Prof. Chan believes one possible reason is that the Hong Kong stock market is particularly vulnerable to market sentiment.
“The Hong Kong stock market is very emotional, unlike the financial markets in the West. There are more individual investors in Hong Kong whereas the western markets are dominated by institutional investors,” says Prof. Chan, adding that the engine needs to be fed with big data so that it can better identify and predict market trends and investor behaviours.
Making AI Work for Humans
AI adoption in the business world is certainly expected to keep thriving in the near future. Deloitte’s State of AI in the Enterprise 2018 report revealed that 63 per cent of businesses in the US adopted machine learning as a key technology in 2018 and 82 per cent of early adopters of AI technology reported positive ROI.
Coming from a computer science background, Prof. Chan sees the limitless potential of the sentiment analysis engine beyond the financial markets, and for good causes that benefit our community.

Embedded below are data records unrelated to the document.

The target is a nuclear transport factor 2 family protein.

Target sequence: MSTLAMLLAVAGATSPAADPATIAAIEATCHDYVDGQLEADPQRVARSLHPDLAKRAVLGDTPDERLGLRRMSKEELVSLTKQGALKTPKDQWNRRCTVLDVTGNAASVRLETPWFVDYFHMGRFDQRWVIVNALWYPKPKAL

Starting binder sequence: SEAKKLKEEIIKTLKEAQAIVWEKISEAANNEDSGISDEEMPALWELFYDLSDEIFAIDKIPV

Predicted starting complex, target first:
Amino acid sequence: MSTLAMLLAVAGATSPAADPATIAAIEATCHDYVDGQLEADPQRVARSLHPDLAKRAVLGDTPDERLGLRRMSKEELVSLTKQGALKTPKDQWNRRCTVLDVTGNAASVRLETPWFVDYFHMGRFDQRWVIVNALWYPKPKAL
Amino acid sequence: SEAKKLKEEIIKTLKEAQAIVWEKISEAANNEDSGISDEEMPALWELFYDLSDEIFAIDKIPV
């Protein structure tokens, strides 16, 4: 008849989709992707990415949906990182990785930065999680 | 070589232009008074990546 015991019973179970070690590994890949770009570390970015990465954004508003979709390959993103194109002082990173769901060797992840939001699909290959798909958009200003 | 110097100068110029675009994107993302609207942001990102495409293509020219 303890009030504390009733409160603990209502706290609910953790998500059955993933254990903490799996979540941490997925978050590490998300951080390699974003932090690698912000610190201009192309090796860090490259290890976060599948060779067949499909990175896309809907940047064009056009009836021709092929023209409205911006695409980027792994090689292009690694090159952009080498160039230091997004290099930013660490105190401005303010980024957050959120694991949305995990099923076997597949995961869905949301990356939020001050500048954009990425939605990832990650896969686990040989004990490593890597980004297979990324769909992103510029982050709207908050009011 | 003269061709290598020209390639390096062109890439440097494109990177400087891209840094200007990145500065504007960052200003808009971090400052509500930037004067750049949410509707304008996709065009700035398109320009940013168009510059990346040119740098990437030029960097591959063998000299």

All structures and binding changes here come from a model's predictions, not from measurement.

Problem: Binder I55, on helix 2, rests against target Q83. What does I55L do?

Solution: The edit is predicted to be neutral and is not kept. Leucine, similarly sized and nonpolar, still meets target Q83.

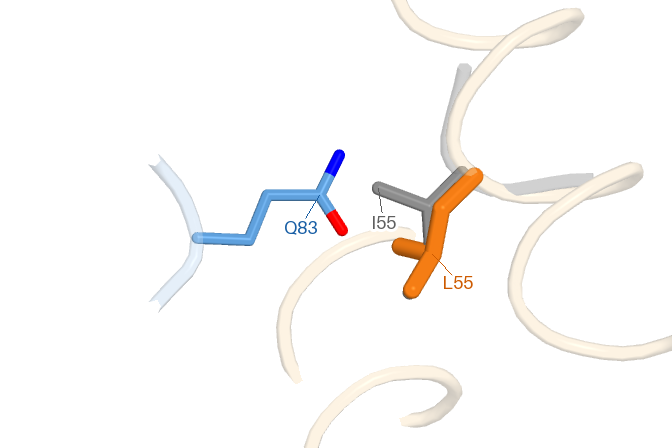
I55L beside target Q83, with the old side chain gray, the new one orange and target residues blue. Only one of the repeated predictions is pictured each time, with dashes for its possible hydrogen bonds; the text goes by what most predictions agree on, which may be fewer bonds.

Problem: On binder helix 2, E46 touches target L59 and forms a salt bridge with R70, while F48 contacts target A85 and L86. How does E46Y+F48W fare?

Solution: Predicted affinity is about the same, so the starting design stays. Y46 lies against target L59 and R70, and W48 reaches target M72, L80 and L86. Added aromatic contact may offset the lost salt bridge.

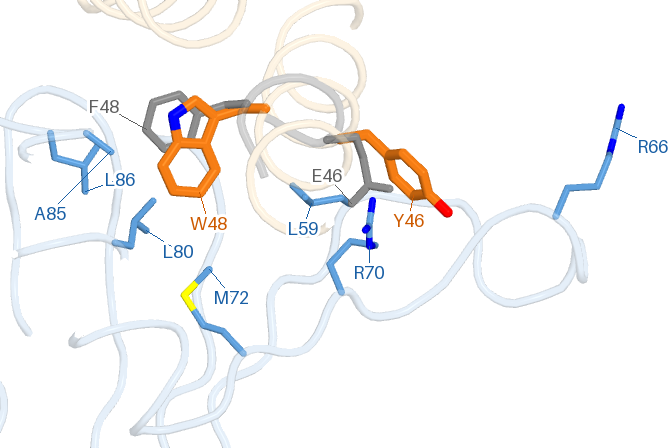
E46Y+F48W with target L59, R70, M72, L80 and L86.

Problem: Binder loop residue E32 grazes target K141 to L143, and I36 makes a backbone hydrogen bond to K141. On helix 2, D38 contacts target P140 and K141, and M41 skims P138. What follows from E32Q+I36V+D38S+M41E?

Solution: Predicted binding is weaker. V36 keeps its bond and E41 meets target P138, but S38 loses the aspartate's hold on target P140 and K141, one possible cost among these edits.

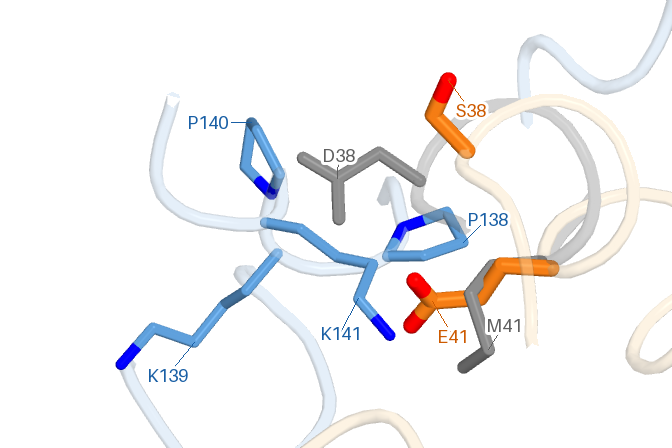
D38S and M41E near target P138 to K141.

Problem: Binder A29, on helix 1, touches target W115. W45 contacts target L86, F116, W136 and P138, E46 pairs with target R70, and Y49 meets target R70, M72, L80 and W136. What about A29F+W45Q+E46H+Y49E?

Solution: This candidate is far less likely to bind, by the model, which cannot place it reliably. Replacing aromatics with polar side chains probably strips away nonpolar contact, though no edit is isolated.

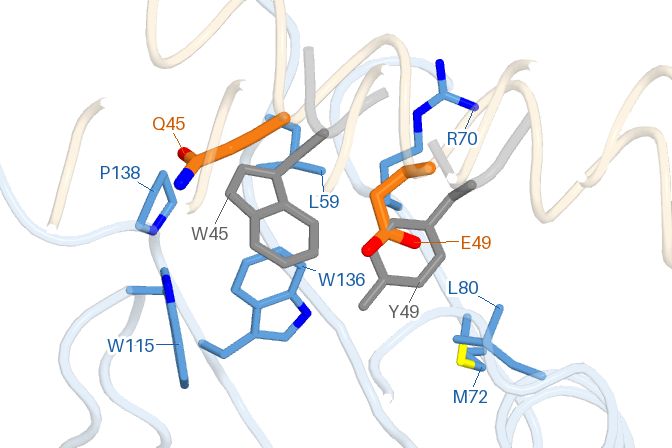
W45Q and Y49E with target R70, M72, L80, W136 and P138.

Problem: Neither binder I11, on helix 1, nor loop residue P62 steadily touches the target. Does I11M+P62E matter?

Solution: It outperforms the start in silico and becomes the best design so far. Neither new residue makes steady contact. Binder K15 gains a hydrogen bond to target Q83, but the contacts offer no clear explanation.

A few years ago, he started building a text analytics open platform known as HanMosaic to analyse Chinese texts in real time. Based on this platform, he further developed a language learning site called HM-Learn for ethnic minorities to learn Chinese in an interactive way.
Similar to the sentiment analysis engine, HM-Learn splits a Chinese sentence into different words and phrases and provides explanations to each phrase in English. The site also supports image input for non-Chinese users who cannot type or copy the correct Chinese text into the system. With images, users can simply take a picture of any object for the system to identify and provide the Chinese text for it.

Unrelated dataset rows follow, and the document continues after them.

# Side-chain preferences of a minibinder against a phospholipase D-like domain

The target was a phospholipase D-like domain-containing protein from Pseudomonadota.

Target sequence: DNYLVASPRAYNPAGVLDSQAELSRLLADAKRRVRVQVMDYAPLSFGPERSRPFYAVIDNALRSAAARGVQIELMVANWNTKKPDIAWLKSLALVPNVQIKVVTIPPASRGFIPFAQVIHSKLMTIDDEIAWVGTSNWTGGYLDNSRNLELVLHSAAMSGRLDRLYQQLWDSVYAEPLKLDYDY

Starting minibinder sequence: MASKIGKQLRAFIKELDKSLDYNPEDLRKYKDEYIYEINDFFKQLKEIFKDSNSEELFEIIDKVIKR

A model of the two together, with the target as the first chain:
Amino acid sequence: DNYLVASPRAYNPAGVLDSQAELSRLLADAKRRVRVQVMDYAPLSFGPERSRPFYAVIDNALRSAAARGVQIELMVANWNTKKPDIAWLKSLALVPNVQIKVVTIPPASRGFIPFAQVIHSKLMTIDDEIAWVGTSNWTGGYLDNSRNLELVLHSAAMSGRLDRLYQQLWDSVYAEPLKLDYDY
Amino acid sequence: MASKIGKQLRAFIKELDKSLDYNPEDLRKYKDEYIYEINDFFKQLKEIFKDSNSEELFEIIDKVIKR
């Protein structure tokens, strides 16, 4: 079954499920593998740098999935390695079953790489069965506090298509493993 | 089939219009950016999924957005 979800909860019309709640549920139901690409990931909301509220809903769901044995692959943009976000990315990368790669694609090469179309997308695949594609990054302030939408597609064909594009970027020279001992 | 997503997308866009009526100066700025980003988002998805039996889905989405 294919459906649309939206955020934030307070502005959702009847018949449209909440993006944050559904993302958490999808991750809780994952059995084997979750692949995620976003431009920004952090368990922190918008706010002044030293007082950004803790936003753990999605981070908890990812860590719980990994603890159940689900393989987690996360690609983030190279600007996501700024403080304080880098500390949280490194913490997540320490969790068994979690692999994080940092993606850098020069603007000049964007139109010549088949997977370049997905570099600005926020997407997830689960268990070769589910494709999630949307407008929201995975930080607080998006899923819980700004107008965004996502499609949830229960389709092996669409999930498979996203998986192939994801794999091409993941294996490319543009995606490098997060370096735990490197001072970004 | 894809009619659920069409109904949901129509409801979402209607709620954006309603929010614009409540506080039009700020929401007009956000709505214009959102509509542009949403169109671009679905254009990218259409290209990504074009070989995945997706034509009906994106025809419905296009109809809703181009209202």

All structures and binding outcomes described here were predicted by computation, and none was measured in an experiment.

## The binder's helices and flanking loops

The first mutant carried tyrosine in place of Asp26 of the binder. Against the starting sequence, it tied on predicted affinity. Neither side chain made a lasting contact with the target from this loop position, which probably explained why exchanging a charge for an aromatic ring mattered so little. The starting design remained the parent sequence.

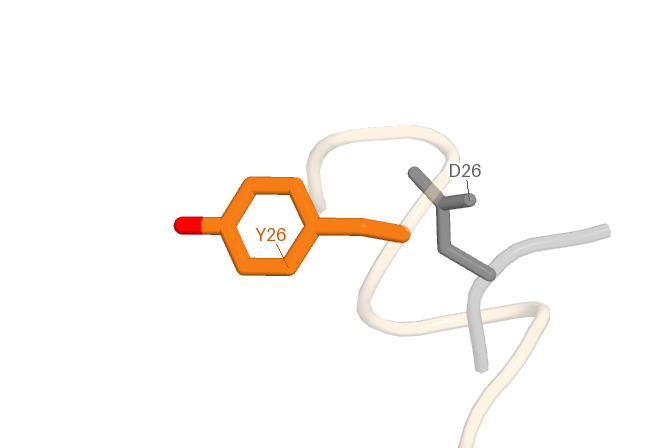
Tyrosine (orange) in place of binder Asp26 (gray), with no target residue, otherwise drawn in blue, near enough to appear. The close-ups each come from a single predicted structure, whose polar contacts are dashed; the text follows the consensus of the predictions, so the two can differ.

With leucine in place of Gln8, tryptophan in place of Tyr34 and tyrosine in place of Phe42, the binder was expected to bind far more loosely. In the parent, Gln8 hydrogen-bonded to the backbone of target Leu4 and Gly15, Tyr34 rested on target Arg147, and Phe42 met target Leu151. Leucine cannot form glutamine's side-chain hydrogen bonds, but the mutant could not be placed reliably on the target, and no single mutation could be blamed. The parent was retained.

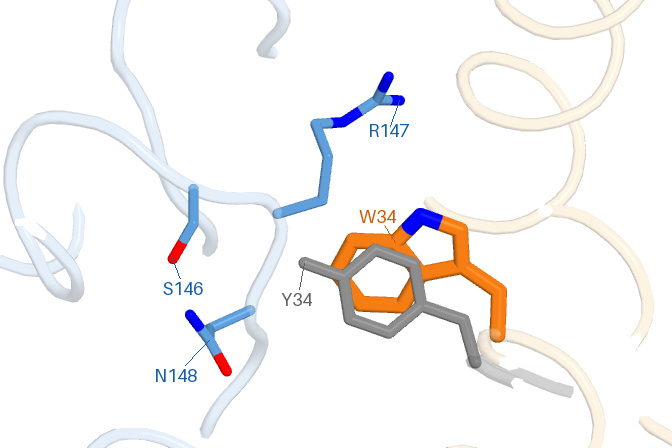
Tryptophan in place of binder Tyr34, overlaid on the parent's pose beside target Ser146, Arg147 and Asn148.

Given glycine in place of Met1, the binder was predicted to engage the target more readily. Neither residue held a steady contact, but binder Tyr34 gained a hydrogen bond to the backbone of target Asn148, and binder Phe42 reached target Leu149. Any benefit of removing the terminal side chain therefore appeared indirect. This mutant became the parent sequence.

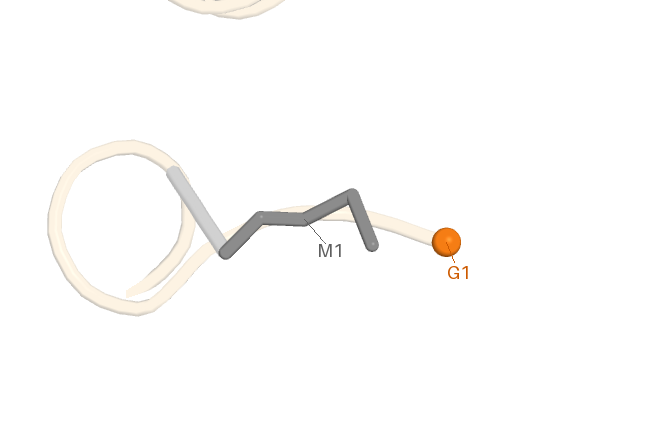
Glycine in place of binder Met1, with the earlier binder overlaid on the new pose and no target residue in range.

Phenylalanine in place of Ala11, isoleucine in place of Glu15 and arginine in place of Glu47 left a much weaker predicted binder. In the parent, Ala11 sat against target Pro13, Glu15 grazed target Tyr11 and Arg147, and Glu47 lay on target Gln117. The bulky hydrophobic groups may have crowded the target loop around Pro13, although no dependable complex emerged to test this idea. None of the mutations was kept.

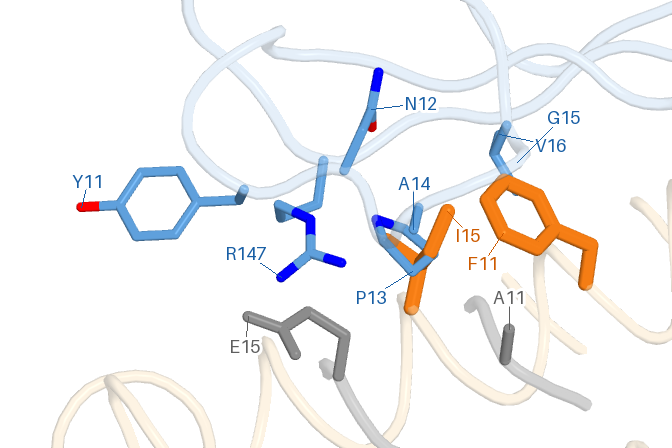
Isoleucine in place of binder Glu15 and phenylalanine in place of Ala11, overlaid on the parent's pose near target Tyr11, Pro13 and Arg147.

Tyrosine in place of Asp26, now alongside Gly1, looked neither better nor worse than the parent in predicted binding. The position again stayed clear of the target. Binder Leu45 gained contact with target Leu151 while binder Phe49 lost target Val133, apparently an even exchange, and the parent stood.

Since AI is an inevitable development in human life, the key questions then are who has control of this powerful technology and how it should be applied.
“AI is certainly promising. The trend is so overwhelming that there is no way we can stop or revert it. What really matters is who is using this technology,” he says.
“If the person who has control of the technology cares about privacy, then there shouldn’t be a huge problem. If not, AI will become a dangerous tool of mass surveillance. There are always two sides of a coin.”